April 9th, 2007 at 2:29 pm
Dr. West,
How often should one get a Brain MRI? My dad received one last year after he blacked out behind the wheel and they thought he had a seizure. It was clear.
Rochelle
April 9th, 2007 at 10:19 pm
Chanwit,
Head CTs will often show brain metastases, but your wife’s case illustrates why we recommend an MRI if possible. I’ve had occasional patients who present with neurologic symptoms to the emergency department, had a clear CT there, but a subsequent MRI showed subtle metastases. A CT isn’t going to miss a 4 cm metastasis with surrounding edema, but the small lesions of a few millimeters and no surrounding edema have a much better chance of being picked up by an MRI.
Rochelle,
There’s no recommendation on that, which is really to say that we don’t repeat them in the absence of new symptoms. It wouldn’t be a wrong thing to do, but we tend to worry so much more about cancer that declares itself that we don’t go out of our way to find progression that is not detected by repeat chest CT or guided by symptoms. And in the setting of metastatic disease, other problems tend to emerge all too often to worry about progression that is too subtle to find through routine mechanisms. The main purpose of the detailed staging studies is to proactively guide treatment plans. Once treatment has occurred, we don’t hunt for disease as much as respond to it as needed.
-Dr. West
May 26th, 2007 at 4:05 pm
Dr. West:
My dad was just diagnosed with SCLC with mets to the liver on 5/3/07. He completed three chemo treatments on 5/7, 5/8 and 5/9 and will continue the cycle for 6 months. I told him to ask his doctor about PCI and the doctor said they probably wouldn’t do that until they had to. I was under the impression that PCI was done to prevent brain mets, not to cure it once it comes about. Can you please clarify that for me? Thank you. Cheryl
May 26th, 2007 at 8:45 pm
Cheryl,
You’re right about the concept behind PCI — it’s done before there’s a problem, in order to reduce the chance of mets developing (which is all too common for SCLC, a tumor that finds the brain to be very fertile soil for its mets to thrive). However, PCI is much more of a standard after completion of treatment for limited disease (although it isn’t recommended as often as many experts think it should be, even in the exact right patients, who are those with a complete or very good partial response after treatment for LD-SCLC). For extensive disease (documented with the liver mets), PCI is certainly a reasonable thing to consider for patients who have a very good response, but it’s much less commonly considered.

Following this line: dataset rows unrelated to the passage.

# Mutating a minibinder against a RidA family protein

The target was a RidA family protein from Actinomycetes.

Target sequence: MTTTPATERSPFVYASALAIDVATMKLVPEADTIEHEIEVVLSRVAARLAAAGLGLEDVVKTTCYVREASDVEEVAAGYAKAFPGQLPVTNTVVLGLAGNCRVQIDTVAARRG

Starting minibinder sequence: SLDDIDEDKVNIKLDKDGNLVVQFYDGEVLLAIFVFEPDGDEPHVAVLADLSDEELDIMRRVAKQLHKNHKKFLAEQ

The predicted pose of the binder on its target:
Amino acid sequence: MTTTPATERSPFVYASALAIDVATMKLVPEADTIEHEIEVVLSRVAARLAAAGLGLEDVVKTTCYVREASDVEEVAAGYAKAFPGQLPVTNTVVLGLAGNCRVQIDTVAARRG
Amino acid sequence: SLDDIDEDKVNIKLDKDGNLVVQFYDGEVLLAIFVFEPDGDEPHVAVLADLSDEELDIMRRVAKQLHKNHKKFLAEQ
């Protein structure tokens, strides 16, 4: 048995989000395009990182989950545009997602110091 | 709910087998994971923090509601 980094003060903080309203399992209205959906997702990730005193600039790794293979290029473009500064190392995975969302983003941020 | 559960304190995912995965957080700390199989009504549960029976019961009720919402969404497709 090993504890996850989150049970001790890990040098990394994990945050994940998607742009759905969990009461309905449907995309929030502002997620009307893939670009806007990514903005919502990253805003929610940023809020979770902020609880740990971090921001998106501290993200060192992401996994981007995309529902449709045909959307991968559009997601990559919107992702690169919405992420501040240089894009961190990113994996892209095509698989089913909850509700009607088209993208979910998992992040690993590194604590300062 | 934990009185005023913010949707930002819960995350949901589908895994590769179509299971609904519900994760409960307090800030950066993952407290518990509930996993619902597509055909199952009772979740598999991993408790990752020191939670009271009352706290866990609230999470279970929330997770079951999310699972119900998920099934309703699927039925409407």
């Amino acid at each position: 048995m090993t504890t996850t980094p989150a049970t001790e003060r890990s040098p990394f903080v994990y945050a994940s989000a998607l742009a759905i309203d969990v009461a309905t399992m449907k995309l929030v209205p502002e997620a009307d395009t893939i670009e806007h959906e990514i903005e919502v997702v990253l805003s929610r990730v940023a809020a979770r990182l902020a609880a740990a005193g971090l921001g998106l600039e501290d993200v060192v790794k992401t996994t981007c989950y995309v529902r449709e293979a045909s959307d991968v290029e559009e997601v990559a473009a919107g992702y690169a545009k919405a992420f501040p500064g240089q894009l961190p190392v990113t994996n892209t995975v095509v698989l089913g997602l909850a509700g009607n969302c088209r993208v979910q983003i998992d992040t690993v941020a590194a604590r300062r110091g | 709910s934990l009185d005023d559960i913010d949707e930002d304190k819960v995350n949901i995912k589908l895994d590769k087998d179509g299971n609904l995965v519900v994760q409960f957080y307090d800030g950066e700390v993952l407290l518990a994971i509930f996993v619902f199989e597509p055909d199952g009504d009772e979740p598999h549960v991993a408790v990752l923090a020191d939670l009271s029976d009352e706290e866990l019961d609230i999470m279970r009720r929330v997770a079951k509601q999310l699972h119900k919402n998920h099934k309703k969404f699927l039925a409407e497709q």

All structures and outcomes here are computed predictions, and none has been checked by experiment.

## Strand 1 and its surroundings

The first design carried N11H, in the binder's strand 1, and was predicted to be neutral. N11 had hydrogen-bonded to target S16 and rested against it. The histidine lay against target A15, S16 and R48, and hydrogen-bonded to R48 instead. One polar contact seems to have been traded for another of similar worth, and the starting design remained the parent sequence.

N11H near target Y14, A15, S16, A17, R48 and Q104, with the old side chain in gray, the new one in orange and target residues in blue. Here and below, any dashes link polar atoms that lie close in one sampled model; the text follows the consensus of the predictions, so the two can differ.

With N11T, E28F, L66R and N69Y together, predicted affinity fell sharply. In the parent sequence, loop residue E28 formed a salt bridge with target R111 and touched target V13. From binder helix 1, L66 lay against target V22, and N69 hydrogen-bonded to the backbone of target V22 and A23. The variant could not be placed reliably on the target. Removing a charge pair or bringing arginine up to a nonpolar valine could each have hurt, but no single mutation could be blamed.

Importantly, the results of a trial about PCI for ED-SCLC are being presented at ASCO, our biggest oncology meeting of the year, just a week from now, so I’ll relay whatever is reported from that trial. It should be quite relevant for your father, depending on his response to the treatment he’s received thus far.
-Dr. West
May 28th, 2007 at 10:27 am
Thank you so much for the reply, Dr. West. I will look forward to any information you can share after ASCO!